Everybody liked making fun of airline food till it mostly went away, and now you can’t even bring a bottle of water aboard to wash down the sandwich and chips you crammed into your carry-on bag. But once airlines can’t throw in free sodium-laden pretzels with the purchase of an airline ticket, you’ll have to sit in the terminal, ticket in hand, and eat those pretzels—and never fly anywhere. Added benefit: You get to avoid the humiliating TSA pat-down.

Liked to be fussed over in a luxury hotel, with the little pleasure of getting back from dinner to find a small mint placed upon your pillow? Can’t have that sugar spike, Congress is bound to decree. So you can check in at the desk, pay up-front for your posh room and be handed—instead of a key—just the mint. You’ll never see the room. Added benefit: You won’t take any bedbugs home.

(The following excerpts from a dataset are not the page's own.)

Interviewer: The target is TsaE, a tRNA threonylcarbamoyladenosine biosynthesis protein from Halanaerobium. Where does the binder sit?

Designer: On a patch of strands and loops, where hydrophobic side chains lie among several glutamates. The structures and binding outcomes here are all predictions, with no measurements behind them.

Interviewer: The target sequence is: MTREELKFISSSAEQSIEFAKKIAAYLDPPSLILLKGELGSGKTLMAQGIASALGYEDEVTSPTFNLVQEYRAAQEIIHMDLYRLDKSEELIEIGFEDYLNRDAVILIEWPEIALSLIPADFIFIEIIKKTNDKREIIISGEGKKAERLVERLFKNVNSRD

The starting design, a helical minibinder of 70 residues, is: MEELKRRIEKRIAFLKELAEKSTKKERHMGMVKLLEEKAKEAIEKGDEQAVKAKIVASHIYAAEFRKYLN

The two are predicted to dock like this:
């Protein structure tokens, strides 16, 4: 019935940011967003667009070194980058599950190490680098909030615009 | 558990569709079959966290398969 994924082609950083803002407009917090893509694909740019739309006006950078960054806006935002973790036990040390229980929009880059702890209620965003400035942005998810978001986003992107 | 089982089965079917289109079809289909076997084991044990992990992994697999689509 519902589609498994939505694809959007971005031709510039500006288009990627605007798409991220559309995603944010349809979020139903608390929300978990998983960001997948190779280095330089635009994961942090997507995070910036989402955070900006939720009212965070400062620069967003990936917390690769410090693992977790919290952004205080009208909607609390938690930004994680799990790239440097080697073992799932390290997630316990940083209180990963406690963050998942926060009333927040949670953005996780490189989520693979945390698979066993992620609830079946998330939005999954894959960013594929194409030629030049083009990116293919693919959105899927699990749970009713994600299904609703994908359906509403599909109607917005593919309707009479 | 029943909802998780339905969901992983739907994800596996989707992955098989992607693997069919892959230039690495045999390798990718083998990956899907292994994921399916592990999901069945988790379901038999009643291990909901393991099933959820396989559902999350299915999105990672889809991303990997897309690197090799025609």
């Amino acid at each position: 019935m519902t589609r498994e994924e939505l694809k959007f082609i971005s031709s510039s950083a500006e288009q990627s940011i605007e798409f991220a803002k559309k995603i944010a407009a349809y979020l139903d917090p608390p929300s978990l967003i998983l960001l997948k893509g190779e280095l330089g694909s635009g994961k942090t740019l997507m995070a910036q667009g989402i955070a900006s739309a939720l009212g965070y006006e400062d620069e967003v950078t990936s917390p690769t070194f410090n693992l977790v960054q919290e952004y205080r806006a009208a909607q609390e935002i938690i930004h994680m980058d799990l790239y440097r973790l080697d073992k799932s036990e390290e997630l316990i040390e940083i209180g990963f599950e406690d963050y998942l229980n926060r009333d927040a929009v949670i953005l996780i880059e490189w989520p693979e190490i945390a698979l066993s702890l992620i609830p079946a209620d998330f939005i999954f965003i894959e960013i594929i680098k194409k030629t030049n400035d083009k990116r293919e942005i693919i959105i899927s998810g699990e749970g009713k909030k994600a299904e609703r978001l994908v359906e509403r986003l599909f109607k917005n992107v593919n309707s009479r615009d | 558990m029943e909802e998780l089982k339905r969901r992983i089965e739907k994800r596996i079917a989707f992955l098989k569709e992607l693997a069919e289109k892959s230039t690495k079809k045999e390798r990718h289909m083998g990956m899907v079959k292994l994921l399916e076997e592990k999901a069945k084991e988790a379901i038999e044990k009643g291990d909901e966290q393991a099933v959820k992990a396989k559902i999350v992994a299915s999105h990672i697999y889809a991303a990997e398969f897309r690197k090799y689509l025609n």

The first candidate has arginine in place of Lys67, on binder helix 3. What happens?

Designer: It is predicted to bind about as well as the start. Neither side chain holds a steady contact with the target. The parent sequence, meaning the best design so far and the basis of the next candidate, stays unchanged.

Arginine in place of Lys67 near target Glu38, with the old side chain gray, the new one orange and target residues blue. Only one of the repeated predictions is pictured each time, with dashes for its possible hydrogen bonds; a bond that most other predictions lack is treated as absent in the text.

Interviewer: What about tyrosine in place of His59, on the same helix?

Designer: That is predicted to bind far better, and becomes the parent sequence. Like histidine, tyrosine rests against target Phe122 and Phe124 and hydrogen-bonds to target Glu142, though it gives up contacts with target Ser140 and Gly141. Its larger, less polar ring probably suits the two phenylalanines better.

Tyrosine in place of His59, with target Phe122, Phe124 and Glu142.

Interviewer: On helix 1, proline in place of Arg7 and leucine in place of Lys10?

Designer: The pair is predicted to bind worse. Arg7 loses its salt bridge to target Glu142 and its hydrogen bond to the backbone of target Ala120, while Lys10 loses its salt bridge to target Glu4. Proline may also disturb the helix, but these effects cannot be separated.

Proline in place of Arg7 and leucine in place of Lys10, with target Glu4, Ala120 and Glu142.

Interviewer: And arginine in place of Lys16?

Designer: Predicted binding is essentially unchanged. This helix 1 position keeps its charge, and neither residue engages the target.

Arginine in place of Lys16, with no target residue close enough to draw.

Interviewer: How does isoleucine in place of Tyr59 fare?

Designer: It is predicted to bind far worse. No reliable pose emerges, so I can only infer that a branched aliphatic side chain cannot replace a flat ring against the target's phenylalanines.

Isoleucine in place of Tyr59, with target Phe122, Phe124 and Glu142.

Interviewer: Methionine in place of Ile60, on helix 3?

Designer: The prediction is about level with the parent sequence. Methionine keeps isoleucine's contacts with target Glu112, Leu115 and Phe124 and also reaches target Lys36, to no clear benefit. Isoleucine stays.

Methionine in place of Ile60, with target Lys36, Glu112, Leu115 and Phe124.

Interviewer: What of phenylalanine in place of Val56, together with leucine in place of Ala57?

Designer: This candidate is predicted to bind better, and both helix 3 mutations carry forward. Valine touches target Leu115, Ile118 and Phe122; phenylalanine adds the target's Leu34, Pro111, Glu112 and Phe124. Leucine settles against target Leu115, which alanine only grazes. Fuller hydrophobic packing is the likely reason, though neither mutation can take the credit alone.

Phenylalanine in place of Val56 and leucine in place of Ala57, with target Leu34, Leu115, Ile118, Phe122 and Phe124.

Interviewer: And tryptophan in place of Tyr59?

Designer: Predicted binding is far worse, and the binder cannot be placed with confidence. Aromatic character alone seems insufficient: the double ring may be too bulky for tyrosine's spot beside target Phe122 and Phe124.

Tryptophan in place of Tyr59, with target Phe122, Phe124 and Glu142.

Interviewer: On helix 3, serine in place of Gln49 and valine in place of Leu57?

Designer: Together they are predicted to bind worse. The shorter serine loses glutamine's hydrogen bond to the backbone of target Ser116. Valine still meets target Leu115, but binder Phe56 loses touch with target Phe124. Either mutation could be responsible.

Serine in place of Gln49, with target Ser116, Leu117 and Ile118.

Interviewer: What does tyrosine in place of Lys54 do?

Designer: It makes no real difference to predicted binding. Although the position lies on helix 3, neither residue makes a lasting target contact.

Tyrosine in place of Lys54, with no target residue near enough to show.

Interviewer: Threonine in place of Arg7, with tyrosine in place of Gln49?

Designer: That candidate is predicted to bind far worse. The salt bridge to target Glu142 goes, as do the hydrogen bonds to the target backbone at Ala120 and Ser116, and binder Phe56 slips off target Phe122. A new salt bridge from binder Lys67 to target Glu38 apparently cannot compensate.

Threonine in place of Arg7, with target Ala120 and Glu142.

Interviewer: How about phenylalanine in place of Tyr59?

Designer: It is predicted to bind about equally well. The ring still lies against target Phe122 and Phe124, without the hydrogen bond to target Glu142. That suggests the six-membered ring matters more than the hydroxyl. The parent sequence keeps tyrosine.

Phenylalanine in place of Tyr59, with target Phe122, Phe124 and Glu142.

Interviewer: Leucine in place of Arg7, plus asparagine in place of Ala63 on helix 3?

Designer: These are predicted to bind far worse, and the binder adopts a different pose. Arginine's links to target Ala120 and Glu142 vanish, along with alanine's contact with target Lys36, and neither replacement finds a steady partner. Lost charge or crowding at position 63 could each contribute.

You can tell I’m not in the travel industry for saying this practice wouldn’t be all bad. Take those catered meetings at the office. If they’re held first in the morning, you might get coffee and donuts; if lunchtime, maybe pizza. But the conference-room phone is ringing…however did Congress get this number? Okay, we get it…can’t have both the meeting and the grub.

We might not get any more work done, but we’ll sure call those meals happy.